The fundamental tenet of the GwG is the “know your customer” (KYC) principle. Within this context, the GwG obliges a supervised financial intermediary:
- at the time of the commencement of business relationships
- to identify the contracting party on the basis of a
- conclusive document
The identification is intended on the one hand to enable the financial intermediary to assess whether the deployed assets are of legal or criminal origin, and on the other to lay a so-called “paper trail”).
The timescale components of the identification “at the time of the commencement of a business relationship” means that the identification must take place at the latest at the time of the signing of the agreement (in writing/orally or implicitly).
The GwG links its code of conduct obligations to the existence of a contractual relationship. For this reason, due diligence obligations pursuant to the GwG are established only within the context of the relationship between the financial intermediary and the contracting party!
The provisions of the FINMA Ordinance and the SRO regulations define conclusive documents as follows:
- In the case of natural persons, these are primarily deemed to be identification documents bearing a photo of the person in question and issued by a Swiss or non-domestic authority.
- In the case of legal entities, these are deemed to be approved identifications depending upon the particular legal form, primarily a commercial register extract or the articles of association or other foundation documents. If the contracting party is a legal entity, then in addition:
- its authorisation provisions must be verified, and the
- identity of the persons who are commencing the business relationship in the name of the legal entity must be checked.
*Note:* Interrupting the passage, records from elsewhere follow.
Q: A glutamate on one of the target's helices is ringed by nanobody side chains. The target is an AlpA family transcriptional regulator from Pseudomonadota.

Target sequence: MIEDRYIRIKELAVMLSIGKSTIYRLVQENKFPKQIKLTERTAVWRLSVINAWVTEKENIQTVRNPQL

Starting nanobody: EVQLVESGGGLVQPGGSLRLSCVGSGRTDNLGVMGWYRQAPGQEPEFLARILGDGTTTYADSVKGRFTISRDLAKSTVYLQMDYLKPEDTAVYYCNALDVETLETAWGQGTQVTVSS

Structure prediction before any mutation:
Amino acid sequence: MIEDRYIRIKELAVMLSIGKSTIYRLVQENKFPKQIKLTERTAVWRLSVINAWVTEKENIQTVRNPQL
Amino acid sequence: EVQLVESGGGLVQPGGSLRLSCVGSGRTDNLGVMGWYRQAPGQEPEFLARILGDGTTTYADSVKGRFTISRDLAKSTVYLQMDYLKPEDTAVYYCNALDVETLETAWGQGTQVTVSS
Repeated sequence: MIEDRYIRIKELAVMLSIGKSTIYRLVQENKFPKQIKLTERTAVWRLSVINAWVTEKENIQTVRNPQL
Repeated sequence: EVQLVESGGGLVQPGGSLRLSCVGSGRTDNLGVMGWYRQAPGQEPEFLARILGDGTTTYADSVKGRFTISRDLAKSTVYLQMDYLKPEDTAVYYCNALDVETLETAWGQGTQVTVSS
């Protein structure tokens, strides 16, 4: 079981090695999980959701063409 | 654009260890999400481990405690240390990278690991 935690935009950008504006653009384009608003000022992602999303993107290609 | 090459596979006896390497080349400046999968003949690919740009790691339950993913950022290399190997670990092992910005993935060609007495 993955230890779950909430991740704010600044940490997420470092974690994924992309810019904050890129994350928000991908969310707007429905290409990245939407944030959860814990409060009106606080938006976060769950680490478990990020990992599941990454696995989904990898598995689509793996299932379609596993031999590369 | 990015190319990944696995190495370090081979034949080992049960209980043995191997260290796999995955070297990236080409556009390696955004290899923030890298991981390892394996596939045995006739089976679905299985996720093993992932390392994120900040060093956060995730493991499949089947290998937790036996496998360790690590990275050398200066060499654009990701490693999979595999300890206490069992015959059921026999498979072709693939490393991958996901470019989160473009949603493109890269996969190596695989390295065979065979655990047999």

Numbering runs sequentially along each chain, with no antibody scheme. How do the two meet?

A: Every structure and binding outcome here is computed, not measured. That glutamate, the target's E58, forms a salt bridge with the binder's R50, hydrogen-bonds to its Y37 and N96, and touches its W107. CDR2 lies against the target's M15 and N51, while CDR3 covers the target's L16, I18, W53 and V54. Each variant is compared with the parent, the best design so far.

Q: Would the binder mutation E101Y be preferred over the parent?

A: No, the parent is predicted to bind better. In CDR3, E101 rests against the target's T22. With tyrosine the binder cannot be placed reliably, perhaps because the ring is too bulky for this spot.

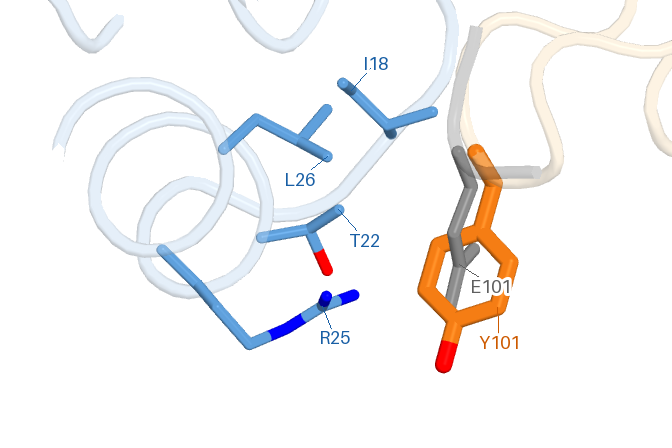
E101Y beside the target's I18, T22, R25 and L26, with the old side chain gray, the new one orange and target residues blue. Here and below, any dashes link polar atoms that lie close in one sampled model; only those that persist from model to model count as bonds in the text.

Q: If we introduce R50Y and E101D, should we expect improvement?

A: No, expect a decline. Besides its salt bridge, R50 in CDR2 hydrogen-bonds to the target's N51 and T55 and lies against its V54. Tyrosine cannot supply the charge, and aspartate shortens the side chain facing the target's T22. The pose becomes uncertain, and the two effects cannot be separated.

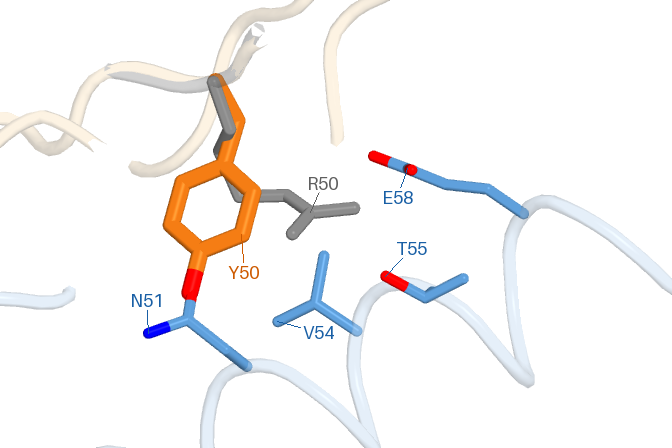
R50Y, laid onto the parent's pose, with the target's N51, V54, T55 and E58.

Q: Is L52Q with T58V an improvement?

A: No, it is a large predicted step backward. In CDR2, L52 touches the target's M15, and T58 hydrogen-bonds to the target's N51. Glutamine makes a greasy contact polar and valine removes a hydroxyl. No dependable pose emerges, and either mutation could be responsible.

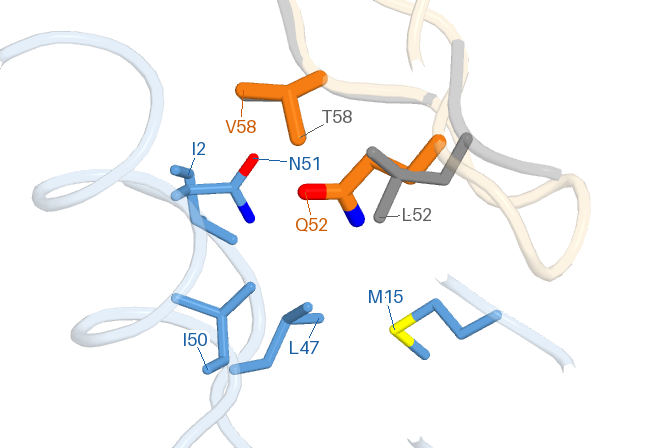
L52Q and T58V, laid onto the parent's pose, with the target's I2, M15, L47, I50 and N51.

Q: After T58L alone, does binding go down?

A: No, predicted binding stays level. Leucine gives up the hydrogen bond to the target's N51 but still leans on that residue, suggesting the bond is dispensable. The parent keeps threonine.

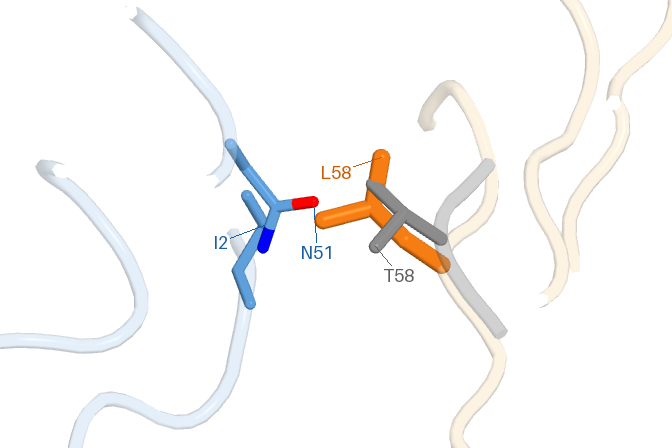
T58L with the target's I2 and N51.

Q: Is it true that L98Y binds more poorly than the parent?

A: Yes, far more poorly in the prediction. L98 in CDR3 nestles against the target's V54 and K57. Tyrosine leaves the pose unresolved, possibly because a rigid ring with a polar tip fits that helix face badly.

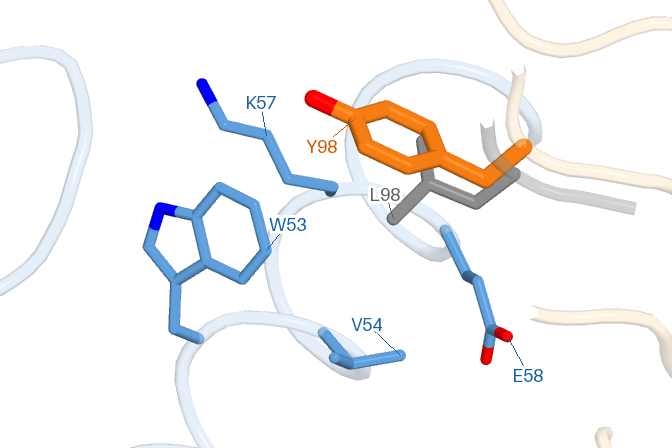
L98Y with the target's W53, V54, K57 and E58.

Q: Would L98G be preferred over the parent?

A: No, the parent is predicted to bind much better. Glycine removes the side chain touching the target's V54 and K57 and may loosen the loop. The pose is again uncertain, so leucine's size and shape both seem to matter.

Exemptions from identification obligations
In general terms, the risk of money laundering is deemed minor in the case of small sums. Furthermore, a financial intermediary should not be subjected to disproportionately onerous identification obligations under such circumstances.
From this perspective, so-called “cash transactions” with a contracting party who has not already been identified shall be subject to identification only if one or more transactions which appear to be linked reach a substantial value (triggering threshold).
Cash transactions are transactions which are not settled via an existing bank account at a financial intermediary, and which do not result in any further relationship (i.e. business relationship) between the client and the financial intermediary.
It is essentially the case that this covers all forms of cash transactions, in particular:
- currency exchange,
- the purchase or sale of precious metals,
- the sale of traveller’s cheques,
- the paying up in cash of bearer securities, cash bonds and warrant bonds,
- the cashing of cheques,
insofar as these transactions to not entail any long-term business relationship (cf. Art. 2 lit. a GwV-FINMA).
The precise definition of the “substantial value” (i.e. triggering threshold) is set out in the implementation ordinances (GwV-FINMA) and SRO regulations, and in general terms amounts to:
- CHF 5,000 in the case of currency exchange transactions
- CHF 25,000 in the case of all other cash transactions.
This is designed to ensure that day-to-day financial services are not excessively hindered or made unnecessarily complex.
Digression: In the field of private insurance, insurers are also obliged to identify their contracting party only if the total sum of a one-off or periodic premium or the total premium volume reaches a substantial value. This substantial value is defined in the regulation SRO-SVV as generally amounting to CHF 25,000 (cf. Art. 3 SRO-SVV).
If the triggering threshold is not reached, but there are nevertheless suspicions of money laundering or terrorism finance, then an identification must be performed (cf. Art. 3 Para. 4 GwG)!